___ Dataset records

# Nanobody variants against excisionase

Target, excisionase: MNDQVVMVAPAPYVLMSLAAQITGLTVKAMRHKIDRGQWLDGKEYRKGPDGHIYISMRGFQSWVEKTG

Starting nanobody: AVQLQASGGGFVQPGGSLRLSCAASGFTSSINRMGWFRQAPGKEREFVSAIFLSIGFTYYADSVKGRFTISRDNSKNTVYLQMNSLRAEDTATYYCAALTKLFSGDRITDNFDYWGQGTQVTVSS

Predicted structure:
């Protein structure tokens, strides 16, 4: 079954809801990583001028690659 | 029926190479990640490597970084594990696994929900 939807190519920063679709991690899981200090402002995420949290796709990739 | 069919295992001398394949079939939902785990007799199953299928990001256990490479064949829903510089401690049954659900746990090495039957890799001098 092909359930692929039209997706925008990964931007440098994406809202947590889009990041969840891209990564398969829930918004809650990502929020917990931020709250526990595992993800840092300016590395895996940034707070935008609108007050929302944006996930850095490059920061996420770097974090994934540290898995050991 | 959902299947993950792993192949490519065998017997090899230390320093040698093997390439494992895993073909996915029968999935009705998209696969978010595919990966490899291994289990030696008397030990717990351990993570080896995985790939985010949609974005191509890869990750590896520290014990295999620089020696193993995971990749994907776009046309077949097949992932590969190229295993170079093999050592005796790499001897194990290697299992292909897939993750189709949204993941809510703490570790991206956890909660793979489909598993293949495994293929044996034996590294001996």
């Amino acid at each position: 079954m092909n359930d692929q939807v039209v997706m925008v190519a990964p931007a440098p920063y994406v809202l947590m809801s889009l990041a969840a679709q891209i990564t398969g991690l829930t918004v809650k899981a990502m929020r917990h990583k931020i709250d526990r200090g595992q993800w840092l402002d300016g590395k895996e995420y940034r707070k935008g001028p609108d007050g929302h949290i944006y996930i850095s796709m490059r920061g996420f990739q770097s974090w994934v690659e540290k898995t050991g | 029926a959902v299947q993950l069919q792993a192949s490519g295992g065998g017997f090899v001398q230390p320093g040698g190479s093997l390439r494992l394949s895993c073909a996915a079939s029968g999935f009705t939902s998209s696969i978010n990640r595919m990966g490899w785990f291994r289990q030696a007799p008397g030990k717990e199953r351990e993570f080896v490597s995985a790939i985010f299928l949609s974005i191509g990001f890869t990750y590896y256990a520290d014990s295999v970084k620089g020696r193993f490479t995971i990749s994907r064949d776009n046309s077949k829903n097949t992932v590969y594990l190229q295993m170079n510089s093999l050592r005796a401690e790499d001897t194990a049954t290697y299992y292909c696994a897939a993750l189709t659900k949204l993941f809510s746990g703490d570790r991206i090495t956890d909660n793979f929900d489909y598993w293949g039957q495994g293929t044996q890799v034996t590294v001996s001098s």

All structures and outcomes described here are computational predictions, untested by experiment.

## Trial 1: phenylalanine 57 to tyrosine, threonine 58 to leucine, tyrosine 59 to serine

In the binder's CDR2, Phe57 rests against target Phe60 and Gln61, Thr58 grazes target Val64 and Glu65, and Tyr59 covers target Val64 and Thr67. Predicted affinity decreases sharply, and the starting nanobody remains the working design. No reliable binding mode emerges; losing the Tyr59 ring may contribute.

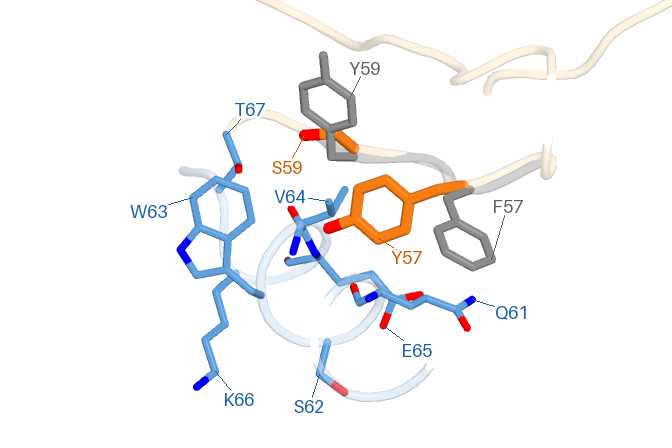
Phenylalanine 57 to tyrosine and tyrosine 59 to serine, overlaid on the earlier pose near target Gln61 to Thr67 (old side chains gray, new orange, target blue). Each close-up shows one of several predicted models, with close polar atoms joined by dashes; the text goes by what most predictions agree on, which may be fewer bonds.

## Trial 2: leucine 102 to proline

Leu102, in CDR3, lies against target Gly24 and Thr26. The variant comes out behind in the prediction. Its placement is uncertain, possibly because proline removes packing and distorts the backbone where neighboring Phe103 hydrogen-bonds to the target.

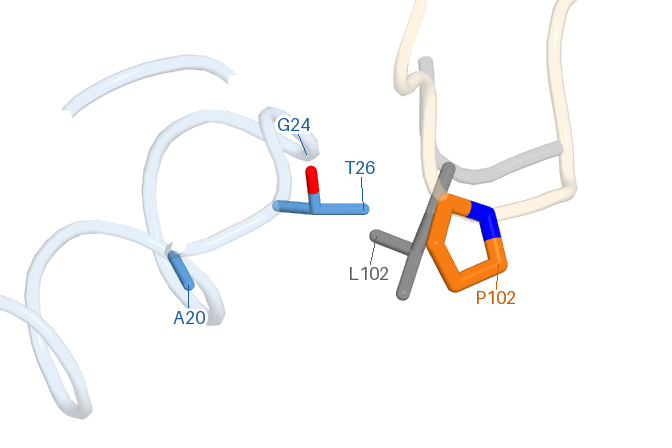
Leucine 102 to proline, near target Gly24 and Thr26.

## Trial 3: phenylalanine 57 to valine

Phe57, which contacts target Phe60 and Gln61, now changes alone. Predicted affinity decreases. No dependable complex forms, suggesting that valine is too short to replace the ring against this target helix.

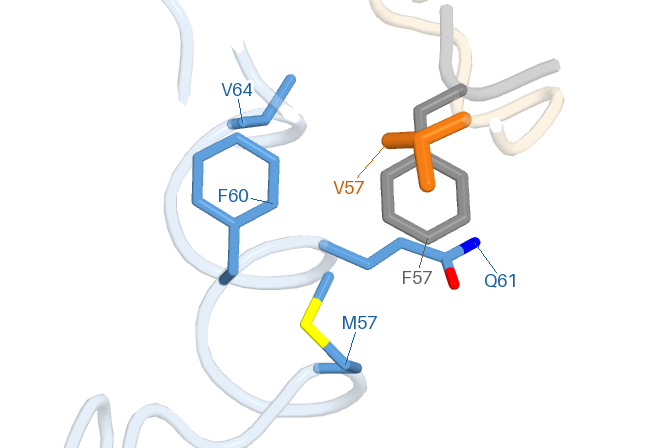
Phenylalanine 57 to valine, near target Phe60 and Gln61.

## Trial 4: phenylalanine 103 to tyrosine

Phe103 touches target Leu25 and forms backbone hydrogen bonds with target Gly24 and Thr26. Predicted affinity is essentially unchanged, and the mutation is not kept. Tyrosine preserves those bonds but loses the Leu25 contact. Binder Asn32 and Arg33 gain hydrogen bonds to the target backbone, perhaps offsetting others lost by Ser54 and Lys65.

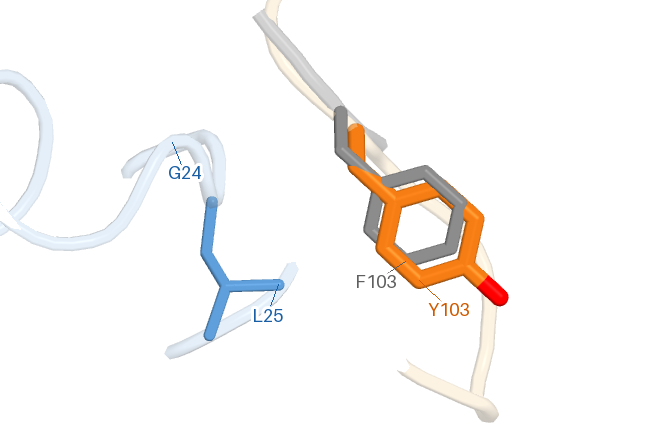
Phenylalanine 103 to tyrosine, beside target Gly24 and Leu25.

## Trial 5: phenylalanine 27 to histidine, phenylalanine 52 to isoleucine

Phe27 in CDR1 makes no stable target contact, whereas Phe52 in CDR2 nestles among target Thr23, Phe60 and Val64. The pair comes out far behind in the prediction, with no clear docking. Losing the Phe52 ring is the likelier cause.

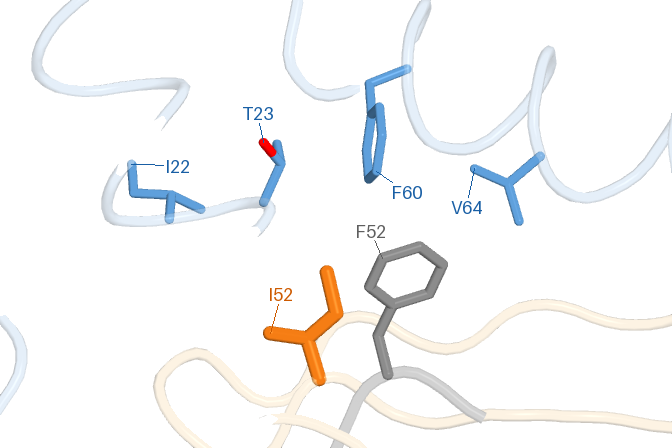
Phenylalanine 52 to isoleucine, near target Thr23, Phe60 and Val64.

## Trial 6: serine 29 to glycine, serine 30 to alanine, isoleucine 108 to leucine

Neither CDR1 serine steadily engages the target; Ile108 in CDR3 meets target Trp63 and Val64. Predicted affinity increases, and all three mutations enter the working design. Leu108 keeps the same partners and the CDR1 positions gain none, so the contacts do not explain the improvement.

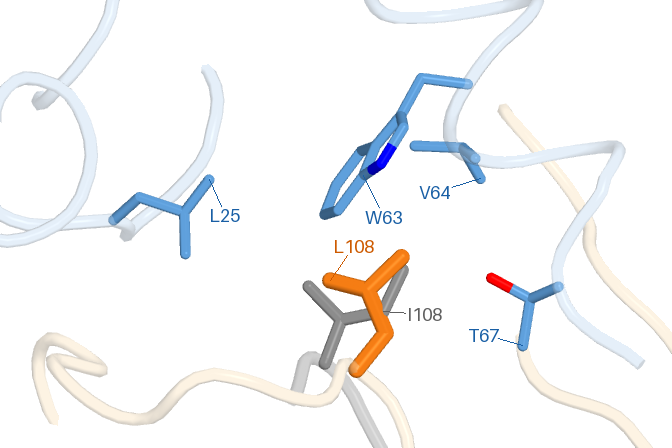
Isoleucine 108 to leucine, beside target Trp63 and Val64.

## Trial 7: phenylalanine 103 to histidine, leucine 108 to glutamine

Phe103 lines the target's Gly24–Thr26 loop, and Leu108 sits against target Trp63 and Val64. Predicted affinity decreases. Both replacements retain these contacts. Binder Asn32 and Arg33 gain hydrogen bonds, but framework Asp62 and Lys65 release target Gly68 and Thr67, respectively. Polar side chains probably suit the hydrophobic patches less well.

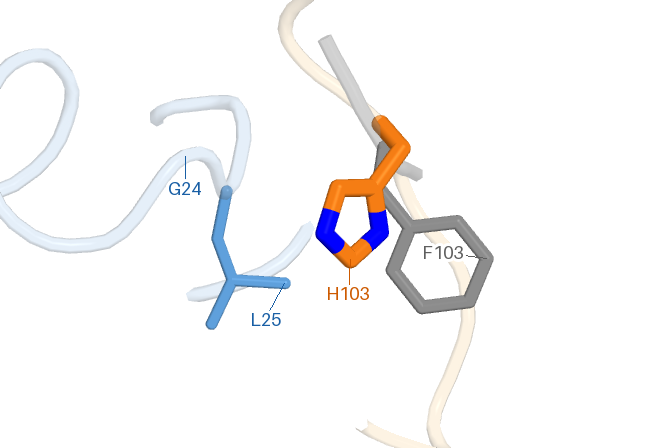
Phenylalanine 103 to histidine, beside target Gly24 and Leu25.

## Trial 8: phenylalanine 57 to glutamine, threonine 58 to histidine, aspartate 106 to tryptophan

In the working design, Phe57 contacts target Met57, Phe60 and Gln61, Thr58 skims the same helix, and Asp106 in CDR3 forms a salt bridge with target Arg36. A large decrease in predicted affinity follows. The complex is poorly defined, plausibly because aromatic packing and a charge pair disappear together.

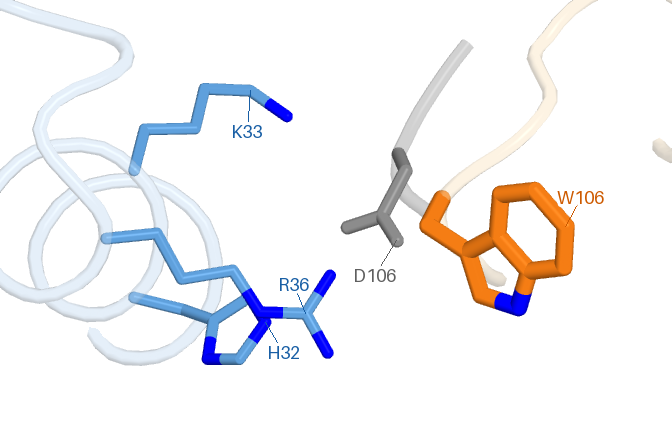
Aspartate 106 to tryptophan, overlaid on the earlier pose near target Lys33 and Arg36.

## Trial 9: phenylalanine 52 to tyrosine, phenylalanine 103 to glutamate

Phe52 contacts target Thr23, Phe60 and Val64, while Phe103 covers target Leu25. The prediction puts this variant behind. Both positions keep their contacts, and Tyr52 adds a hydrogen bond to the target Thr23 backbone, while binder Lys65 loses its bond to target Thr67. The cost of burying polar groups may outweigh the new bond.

______

Counting only lines that hold the word "beside", state how many the material contains, and add nothing.

3